Task prompt: Check the listing below for lines with the word "MKSVYLIDSVILIDHLNGIKEATDWLLKNSERSVISVISRAEILAGIDQIDLKSTRLFLNTFQCYSIDEKIADKAAELRKKFRWKLPDAFQAAFAELNKISLVTRNTKDFRPEKHAFVFIPYTL" and say how many there are, with nothing but the number.

Records to process:
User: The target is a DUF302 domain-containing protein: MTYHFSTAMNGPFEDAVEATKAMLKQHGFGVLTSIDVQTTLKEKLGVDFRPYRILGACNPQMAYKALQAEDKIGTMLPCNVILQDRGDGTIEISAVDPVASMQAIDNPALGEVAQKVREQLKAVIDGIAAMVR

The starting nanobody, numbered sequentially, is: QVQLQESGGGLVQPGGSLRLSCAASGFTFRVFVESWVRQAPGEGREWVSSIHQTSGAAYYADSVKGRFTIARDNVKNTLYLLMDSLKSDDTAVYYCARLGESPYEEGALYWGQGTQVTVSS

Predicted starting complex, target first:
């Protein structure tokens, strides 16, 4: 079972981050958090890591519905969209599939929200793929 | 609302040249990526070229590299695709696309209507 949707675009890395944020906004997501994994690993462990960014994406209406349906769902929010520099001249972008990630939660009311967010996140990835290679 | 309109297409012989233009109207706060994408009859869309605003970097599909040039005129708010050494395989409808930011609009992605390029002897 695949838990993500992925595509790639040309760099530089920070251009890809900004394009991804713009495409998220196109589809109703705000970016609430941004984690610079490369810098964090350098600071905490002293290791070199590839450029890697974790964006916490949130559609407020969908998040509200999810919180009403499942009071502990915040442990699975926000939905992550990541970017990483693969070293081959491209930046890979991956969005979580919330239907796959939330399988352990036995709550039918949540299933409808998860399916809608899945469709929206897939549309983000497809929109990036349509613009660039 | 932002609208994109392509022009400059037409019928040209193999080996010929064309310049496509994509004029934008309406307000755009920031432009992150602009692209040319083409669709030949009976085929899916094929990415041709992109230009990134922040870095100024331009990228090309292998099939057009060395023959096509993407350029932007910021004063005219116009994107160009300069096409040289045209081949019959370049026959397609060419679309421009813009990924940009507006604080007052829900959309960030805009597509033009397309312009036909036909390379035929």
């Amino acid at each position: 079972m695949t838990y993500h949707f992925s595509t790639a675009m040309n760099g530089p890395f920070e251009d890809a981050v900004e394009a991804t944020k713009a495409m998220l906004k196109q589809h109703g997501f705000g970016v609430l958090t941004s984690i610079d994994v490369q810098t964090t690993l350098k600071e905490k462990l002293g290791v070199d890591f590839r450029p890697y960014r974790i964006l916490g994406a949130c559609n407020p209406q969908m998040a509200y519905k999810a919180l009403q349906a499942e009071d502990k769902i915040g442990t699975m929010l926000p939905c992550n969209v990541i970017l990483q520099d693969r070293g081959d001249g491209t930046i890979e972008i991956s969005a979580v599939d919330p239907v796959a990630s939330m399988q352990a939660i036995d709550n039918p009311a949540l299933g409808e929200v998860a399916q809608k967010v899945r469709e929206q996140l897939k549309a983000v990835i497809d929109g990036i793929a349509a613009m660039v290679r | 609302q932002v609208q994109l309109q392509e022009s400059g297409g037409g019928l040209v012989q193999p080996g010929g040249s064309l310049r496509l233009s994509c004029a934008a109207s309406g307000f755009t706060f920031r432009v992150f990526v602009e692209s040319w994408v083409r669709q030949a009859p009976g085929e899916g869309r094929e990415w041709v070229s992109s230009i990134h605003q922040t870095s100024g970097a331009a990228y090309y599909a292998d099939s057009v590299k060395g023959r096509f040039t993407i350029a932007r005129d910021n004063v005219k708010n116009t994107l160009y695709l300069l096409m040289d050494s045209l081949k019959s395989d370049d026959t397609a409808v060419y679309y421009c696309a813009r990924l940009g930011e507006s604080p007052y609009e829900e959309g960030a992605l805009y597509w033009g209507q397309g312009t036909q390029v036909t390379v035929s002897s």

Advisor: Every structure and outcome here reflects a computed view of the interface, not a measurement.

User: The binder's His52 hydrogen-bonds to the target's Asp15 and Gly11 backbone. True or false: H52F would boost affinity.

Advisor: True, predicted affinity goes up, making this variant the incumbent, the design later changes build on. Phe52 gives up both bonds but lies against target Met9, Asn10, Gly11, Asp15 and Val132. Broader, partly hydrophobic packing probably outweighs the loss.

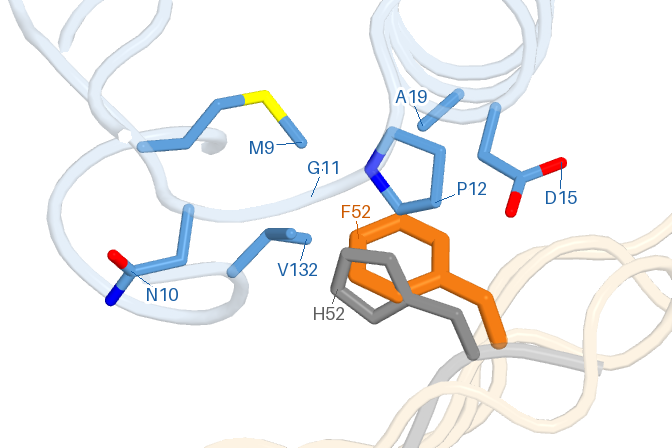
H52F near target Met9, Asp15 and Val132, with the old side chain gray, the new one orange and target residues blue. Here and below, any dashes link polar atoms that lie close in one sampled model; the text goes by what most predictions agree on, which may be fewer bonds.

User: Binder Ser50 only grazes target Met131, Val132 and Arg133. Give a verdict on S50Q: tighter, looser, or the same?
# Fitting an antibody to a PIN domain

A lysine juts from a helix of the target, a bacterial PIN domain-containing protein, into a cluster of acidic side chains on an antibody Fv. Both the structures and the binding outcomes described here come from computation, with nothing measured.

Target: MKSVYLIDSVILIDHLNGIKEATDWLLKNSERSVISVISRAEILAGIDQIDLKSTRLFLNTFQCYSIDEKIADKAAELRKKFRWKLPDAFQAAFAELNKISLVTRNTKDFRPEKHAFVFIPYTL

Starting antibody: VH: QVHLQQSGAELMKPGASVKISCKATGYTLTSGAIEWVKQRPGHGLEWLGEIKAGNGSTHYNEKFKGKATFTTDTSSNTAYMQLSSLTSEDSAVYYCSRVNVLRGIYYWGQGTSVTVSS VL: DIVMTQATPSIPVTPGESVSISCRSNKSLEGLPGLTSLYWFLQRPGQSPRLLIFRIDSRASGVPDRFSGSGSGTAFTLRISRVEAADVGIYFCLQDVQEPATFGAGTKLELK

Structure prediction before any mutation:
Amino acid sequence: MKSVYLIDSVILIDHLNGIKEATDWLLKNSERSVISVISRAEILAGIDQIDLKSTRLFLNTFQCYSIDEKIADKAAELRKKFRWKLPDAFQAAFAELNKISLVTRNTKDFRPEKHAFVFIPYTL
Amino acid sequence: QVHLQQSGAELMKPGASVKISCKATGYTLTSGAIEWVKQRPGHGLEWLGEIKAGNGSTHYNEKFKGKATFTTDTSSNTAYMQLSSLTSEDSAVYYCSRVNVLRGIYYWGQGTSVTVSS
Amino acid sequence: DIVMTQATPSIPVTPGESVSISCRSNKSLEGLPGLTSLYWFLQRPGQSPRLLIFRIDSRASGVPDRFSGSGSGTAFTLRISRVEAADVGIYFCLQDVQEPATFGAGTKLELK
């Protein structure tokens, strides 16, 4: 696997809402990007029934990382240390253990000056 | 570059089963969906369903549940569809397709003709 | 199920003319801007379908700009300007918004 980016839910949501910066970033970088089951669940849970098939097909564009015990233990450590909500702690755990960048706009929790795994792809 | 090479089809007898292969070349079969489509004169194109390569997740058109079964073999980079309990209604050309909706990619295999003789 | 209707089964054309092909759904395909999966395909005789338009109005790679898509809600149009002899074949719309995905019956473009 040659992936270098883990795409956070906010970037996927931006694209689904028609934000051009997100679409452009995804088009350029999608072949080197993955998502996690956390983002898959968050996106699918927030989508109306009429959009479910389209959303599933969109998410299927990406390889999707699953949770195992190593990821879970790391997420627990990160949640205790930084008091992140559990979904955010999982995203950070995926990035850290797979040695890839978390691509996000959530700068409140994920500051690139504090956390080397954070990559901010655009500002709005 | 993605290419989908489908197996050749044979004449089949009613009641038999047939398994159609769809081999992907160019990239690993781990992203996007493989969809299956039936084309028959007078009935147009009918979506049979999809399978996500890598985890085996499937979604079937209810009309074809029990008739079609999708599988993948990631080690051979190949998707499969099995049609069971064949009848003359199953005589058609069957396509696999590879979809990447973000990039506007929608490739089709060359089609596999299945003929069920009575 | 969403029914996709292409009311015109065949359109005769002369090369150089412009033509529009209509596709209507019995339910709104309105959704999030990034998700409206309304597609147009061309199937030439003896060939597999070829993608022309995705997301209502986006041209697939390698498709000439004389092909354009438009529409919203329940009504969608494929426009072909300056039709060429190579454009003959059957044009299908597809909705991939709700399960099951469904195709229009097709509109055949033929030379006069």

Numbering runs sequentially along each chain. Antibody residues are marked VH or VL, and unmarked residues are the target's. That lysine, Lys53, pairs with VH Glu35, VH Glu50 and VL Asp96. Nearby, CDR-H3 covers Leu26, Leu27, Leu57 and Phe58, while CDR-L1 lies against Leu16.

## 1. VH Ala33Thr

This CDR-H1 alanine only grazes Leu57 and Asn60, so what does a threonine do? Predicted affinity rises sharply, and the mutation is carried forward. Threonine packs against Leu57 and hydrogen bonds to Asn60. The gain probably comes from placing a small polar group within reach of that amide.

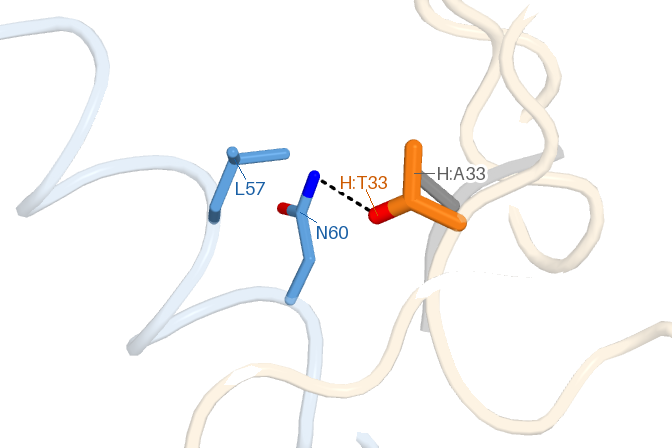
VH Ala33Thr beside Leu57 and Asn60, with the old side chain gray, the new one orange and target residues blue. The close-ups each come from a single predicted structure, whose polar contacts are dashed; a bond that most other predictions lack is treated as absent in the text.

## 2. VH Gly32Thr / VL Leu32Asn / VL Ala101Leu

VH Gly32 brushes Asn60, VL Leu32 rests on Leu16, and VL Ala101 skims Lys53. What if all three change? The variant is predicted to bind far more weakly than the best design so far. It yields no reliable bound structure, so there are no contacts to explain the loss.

The completed task: 2